» Records contained in a dataset:
=-=-=-=-=
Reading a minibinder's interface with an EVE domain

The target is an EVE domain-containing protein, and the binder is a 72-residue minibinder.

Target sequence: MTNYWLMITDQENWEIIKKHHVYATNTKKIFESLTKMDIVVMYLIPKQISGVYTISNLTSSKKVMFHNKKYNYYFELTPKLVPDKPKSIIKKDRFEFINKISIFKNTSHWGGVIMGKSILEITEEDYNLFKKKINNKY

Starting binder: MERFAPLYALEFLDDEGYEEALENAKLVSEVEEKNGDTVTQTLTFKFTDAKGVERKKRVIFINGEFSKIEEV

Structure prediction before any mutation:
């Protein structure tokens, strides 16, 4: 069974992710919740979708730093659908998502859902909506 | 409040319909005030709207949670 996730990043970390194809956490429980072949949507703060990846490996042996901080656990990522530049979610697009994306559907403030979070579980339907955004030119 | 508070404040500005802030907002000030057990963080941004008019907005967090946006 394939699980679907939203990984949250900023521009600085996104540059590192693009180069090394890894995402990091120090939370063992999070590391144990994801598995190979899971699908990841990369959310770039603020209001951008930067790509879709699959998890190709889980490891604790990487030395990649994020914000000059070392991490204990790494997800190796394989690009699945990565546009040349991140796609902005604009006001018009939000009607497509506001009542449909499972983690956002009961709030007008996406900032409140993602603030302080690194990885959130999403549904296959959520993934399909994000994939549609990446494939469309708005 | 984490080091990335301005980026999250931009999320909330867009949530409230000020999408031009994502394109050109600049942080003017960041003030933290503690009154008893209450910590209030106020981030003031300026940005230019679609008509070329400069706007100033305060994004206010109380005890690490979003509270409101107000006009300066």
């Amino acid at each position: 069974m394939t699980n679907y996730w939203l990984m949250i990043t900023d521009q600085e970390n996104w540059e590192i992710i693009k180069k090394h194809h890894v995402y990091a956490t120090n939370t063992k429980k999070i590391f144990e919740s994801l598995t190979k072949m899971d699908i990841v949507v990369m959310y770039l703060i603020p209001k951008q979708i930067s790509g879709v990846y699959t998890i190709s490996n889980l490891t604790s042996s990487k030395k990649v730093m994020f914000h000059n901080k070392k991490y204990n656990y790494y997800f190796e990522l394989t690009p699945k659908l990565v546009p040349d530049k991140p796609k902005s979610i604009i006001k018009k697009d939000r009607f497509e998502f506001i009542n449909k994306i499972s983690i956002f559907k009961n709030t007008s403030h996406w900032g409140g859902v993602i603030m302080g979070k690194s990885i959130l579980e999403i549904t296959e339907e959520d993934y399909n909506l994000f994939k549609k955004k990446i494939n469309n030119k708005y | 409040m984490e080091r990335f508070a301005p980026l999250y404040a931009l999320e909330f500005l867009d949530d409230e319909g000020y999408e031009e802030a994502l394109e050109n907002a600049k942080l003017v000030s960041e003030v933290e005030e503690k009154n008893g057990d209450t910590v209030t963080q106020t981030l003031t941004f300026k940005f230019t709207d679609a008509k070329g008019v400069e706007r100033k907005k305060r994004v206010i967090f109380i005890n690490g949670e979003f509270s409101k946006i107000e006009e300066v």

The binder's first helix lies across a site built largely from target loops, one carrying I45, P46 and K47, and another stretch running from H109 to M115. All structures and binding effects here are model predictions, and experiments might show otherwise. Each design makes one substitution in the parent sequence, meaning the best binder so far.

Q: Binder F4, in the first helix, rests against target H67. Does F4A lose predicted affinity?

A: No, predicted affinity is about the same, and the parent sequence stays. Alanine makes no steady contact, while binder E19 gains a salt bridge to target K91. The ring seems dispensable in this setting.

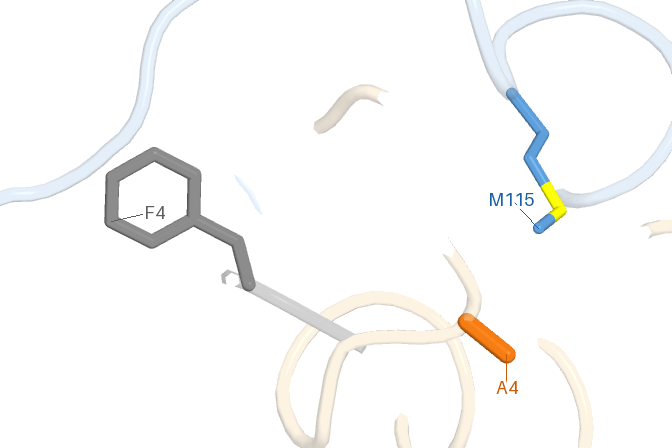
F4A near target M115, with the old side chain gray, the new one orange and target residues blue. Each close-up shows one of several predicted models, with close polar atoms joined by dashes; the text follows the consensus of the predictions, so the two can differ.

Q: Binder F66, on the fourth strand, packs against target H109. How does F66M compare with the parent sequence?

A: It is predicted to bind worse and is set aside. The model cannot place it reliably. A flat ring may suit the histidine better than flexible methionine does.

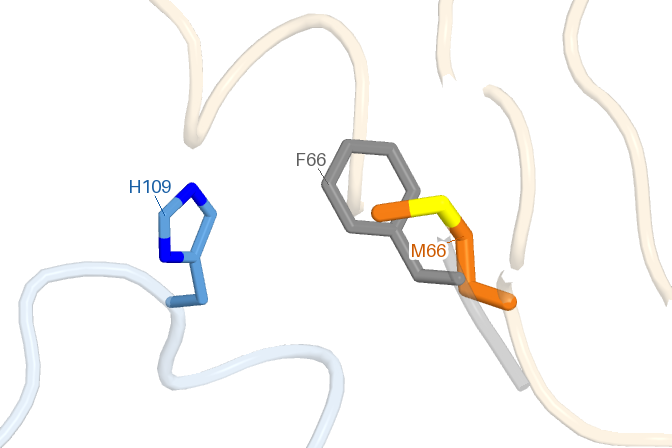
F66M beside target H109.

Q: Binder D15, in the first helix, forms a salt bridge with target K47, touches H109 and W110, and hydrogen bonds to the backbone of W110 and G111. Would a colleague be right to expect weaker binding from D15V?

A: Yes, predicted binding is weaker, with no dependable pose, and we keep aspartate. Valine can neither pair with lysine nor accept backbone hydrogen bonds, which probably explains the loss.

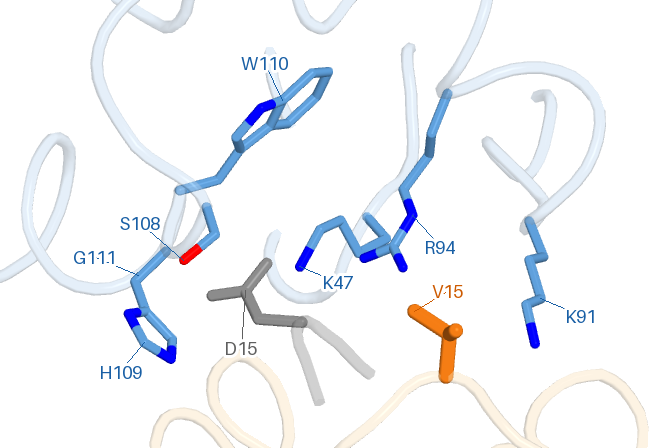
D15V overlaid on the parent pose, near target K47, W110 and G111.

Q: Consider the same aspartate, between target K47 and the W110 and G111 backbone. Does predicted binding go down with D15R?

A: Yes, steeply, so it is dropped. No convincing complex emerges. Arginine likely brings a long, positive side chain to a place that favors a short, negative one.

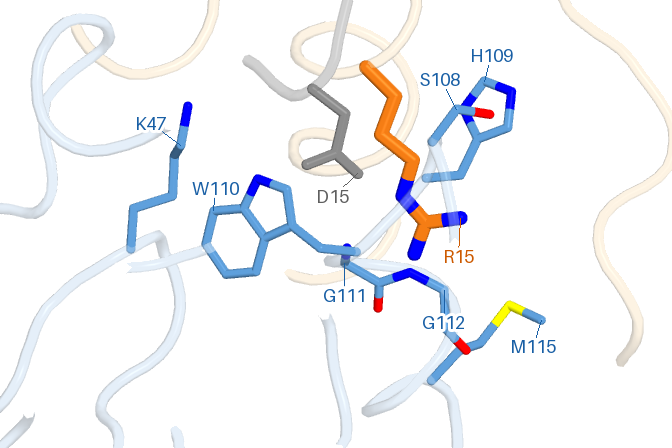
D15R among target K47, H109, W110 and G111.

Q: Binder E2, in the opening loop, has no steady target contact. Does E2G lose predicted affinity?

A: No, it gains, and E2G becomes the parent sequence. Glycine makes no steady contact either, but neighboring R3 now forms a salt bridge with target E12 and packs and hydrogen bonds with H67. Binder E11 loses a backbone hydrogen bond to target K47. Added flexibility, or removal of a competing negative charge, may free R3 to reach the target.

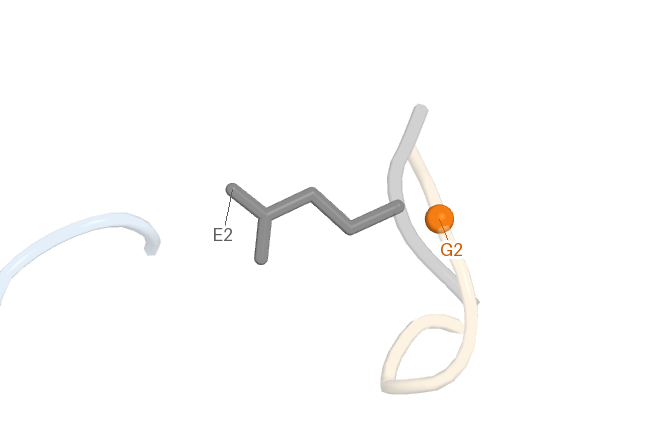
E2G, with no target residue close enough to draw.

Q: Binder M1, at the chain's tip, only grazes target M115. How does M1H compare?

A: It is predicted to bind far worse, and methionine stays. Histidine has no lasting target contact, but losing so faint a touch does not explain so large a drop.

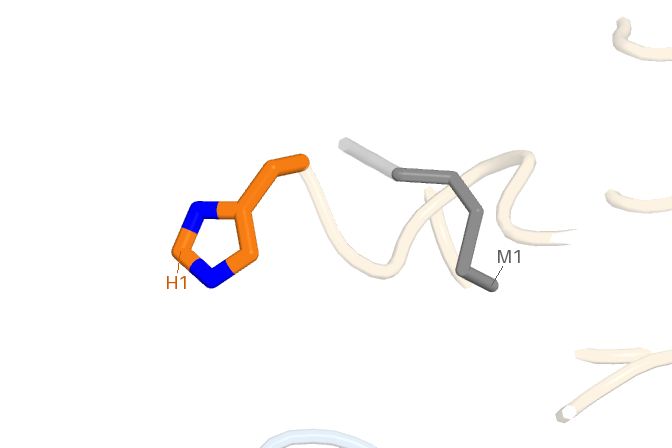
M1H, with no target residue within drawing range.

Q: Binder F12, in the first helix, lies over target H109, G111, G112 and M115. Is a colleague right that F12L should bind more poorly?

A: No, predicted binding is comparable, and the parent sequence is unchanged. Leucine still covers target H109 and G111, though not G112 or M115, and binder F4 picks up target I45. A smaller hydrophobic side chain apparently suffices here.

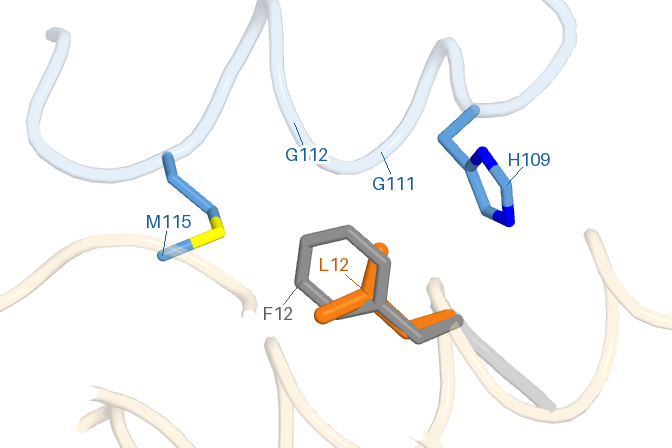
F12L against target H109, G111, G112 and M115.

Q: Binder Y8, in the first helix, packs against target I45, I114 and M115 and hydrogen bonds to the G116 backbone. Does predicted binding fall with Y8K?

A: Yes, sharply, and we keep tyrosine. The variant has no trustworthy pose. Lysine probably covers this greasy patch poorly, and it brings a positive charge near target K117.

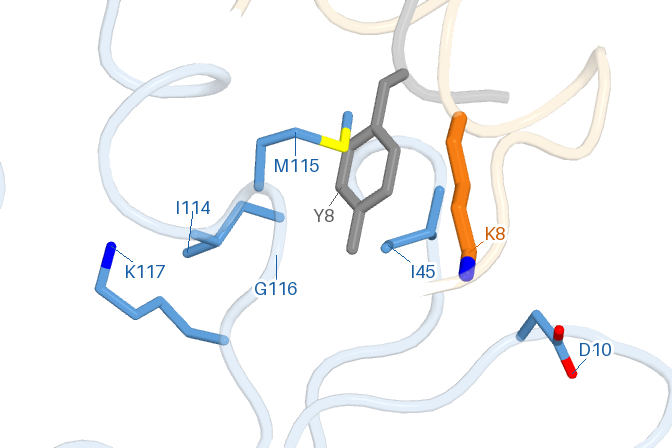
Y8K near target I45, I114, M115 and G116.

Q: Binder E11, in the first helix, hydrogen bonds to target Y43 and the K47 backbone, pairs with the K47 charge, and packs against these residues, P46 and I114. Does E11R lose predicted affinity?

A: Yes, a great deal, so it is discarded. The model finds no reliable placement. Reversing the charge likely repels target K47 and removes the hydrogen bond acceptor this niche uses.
=-=-=-=-=
» Aim of the exercise: After locating "The binder's first" and "Q: Binder F66, on" in the records above, return exactly the line holding each one and every line between them; leave out the pictures.

» The completed task:
The binder's first helix lies across a site built largely from target loops, one carrying I45, P46 and K47, and another stretch running from H109 to M115. All structures and binding effects here are model predictions, and experiments might show otherwise. Each design makes one substitution in the parent sequence, meaning the best binder so far.

Q: Binder F4, in the first helix, rests against target H67. Does F4A lose predicted affinity?

A: No, predicted affinity is about the same, and the parent sequence stays. Alanine makes no steady contact, while binder E19 gains a salt bridge to target K91. The ring seems dispensable in this setting.

F4A near target M115, with the old side chain gray, the new one orange and target residues blue. Each close-up shows one of several predicted models, with close polar atoms joined by dashes; the text follows the consensus of the predictions, so the two can differ.

Q: Binder F66, on the fourth strand, packs against target H109. How does F66M compare with the parent sequence?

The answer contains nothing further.